Building a Glossary

In this video, senior project advisor, Janie Golightly, introduces the glossary. Time: 45 seconds. Click to enable captions. Transcription below and here.

Deaf printers utilized printing-specific American Sign Language vocabularies to describe and discuss the day-to-day work at The Washington Post. These signs were passed down, from one printer to the next, in the work rooms of residential deaf schools and in printing shops across the country. 

The language used by Deaf printers included terms that are specific to the field of printing, such as linotype, mark-up, pagination, slug, paste-up, and dupe. As new technologies reshaped the practices of printing, Deaf printers developed new signs to describe their work. These signs were learned "on-the-job" from one another and passed down between generations of printers.

Process

In this video, project manager Jannelle Legg describes the process of generating a glossary of printers signs. Time: 40 seconds. Click to enable captions. Transcription below and here.

Entries were solicited from retired Deaf printers. Some signs were filmed for the glossary, others were captured during interviews.

For each entry we have filmed a retired printer using the sign and provided a definition for the sign in English. Each entry also includes an illustration of the sign. We have developed these illustrations with feedback from our advisory team and using the videos as models for sign production.

Imprinting Sign Heritage

In this video, director Brian Greenwald describes how printers signs emerged from Deaf schools, vocational training programs, and workspaces. Time: 1:48. Click to enable captions. Transcription below and here.

None of these signs are known to young Deaf people today. These specific signs are known only to Deaf printers who trained and worked in this field. Documenting these unique vocabularies has value in preserving language forms which are now endangered, and known only to a dwindling number of retired printers who are no longer working. 

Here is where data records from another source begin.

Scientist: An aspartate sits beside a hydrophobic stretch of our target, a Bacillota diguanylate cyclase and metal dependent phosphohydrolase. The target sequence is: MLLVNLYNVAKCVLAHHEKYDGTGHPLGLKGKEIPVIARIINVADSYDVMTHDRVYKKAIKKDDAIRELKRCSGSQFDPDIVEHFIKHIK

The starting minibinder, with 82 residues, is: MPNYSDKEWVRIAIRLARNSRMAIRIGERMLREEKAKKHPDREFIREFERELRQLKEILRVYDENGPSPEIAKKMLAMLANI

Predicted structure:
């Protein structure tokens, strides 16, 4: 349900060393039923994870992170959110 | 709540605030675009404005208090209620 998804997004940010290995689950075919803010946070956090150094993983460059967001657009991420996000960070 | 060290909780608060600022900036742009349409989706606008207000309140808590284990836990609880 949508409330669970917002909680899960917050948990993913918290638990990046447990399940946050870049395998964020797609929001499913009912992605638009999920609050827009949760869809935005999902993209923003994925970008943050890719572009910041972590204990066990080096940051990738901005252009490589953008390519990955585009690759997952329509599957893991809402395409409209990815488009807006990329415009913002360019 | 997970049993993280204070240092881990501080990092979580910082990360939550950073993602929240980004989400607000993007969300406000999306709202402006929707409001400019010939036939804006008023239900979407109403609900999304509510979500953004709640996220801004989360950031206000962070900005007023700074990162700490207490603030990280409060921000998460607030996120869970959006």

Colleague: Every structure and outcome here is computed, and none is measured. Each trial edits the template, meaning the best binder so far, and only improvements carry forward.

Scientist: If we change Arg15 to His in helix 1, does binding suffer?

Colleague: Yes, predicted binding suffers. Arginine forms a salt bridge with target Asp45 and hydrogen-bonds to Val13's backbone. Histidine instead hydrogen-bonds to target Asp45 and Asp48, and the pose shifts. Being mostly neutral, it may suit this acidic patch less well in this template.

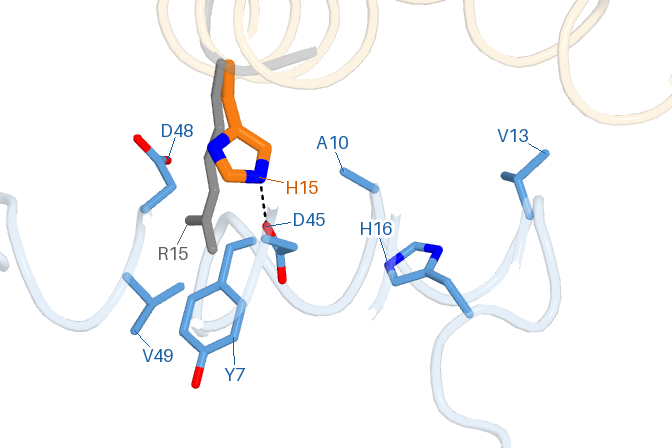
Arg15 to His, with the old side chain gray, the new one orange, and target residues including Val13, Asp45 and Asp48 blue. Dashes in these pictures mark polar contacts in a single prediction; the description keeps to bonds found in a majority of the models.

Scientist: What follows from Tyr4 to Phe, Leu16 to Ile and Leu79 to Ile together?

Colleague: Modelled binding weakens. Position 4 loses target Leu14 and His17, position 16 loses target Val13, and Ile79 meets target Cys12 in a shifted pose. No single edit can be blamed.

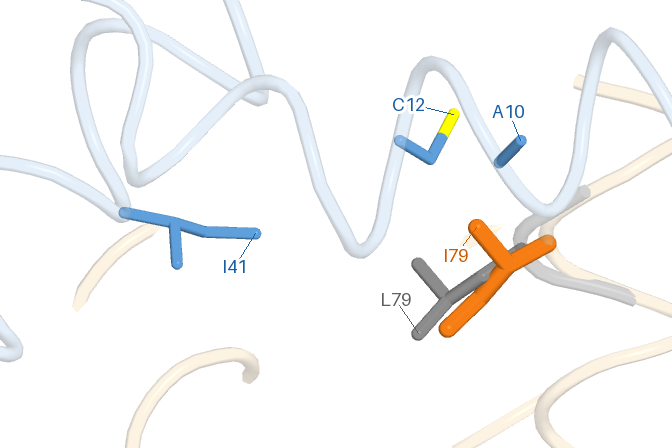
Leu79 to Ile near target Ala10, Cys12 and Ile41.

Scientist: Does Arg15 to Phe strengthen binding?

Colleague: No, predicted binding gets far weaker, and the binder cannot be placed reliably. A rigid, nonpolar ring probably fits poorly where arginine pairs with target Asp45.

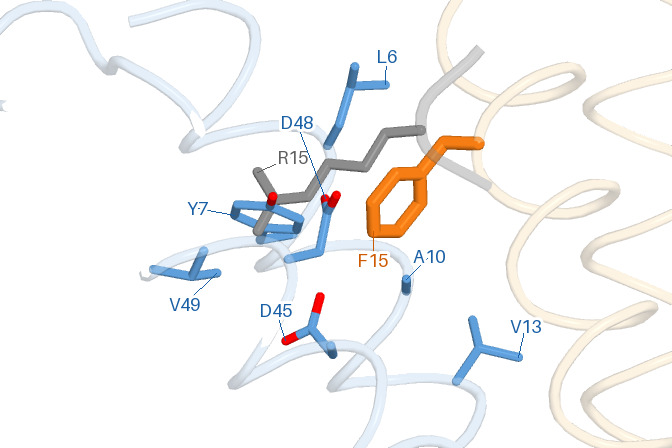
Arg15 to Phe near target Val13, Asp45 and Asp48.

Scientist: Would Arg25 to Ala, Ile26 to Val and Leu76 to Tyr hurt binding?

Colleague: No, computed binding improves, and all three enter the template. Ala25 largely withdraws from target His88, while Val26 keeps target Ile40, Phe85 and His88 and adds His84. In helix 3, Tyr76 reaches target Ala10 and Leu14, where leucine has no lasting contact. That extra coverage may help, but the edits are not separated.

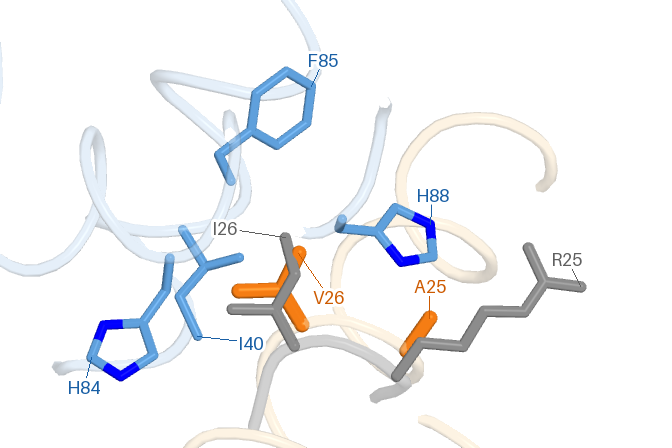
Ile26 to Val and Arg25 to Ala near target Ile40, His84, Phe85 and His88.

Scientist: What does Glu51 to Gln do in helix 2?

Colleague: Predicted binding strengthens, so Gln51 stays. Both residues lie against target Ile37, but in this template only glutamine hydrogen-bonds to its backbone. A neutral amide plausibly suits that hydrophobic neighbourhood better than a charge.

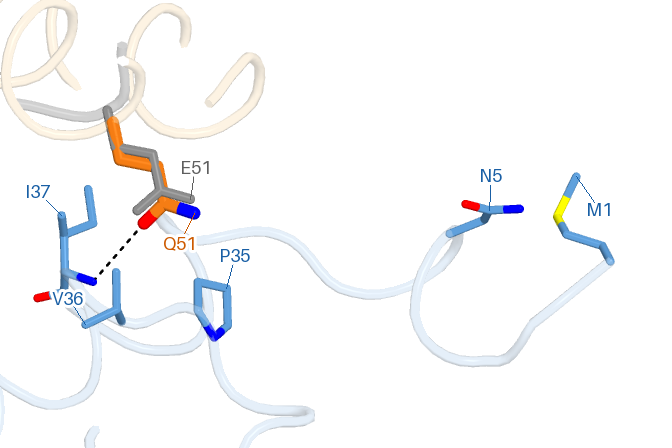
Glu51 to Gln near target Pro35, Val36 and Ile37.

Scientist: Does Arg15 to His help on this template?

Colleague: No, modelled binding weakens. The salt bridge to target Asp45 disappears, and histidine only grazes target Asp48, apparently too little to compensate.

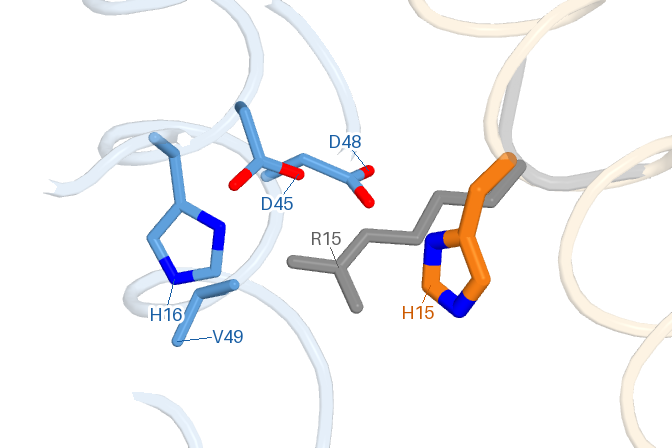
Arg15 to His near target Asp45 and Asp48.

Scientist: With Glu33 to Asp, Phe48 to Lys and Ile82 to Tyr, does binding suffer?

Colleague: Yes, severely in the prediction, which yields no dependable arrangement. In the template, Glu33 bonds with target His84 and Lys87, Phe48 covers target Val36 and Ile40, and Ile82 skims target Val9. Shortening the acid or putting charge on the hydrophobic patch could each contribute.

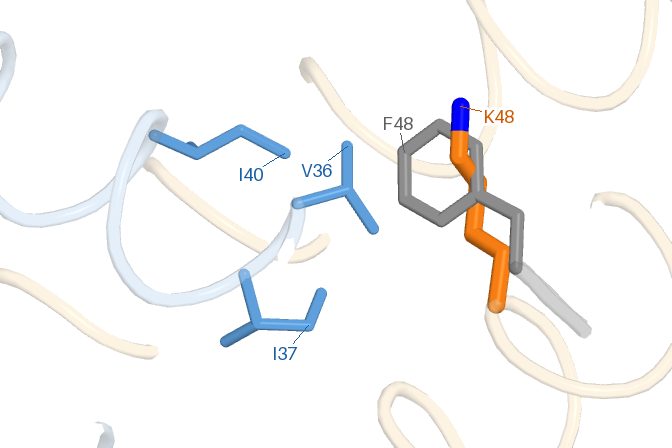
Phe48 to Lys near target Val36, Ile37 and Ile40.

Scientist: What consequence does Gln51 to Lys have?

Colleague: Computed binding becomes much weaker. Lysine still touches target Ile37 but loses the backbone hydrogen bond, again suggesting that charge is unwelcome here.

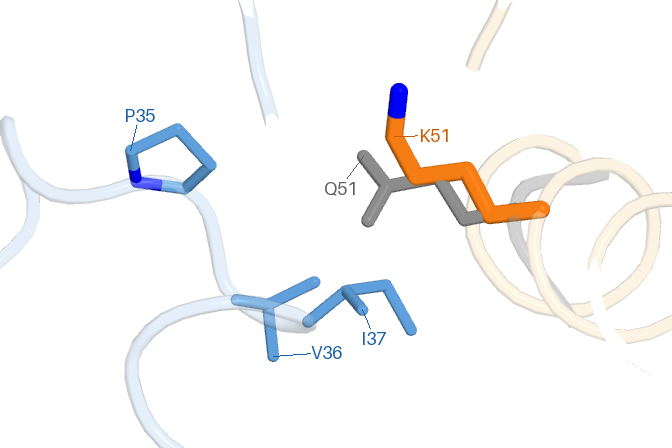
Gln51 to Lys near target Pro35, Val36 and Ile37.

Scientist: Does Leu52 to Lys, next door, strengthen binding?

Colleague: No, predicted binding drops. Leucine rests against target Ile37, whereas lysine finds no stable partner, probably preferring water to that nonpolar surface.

The technologies and workplace practices described in these signs are no longer commonly utilized in newspaper printing. The rapid transformation of print technology over the last several decades led to the decline and loss of spaces where Deaf people worked and coexisted alongside their hearing colleagues at The Washington Post. The signs utilized by Deaf printers represent and reflect the realities of those experiences, and they are disappearing.

Preserving these signs documents a trade that was widely taught in residential schools for white Deaf students from the mid-nineteenth through the mid-twentieth century. Many of the American Sign Language vocabularies for printing work likely originated in these educational contexts, passed from one generation to the next from teacher to student in vocational training classes. Entering the workforce, and often the Printers Union, Deaf printers carried these signs into and between print shops across the country, further standardizing these language forms. 

These signs are essential to the stories told by Deaf printers. They are embedded with meanings that are both cultural and linguistic. They depict the complex components of workplace technologies, they reflect daily communication strategies with signers and nonsigners at work, and they reinforce the social connection between the Deaf printers who worked alongside one another for decades.

In this video, project manager Jannelle Legg describes the need to preserve language forms. Time: 1:02 seconds. Click to enable captions. Transcription below and here.

Despite the widespread use of these signs amongst Deaf printers, they have not been preserved. Prior to the advent of video technologies, sign languages have largely defied documentation. As an embodied, visual-kinesthetic language without a written form, tracing the use of American Sign Language in the past is difficult without access to signers or video recordings of signers. Capturing these signs in “virtual print” documents a trade that was common to predominantly white Deaf individuals from the late-nineteenth century. Documenting these signs is recording cultural heritage that was passed on from teacher to pupil, from parent to child, employer to employee that will remain with us through the Deaf Printers Pages.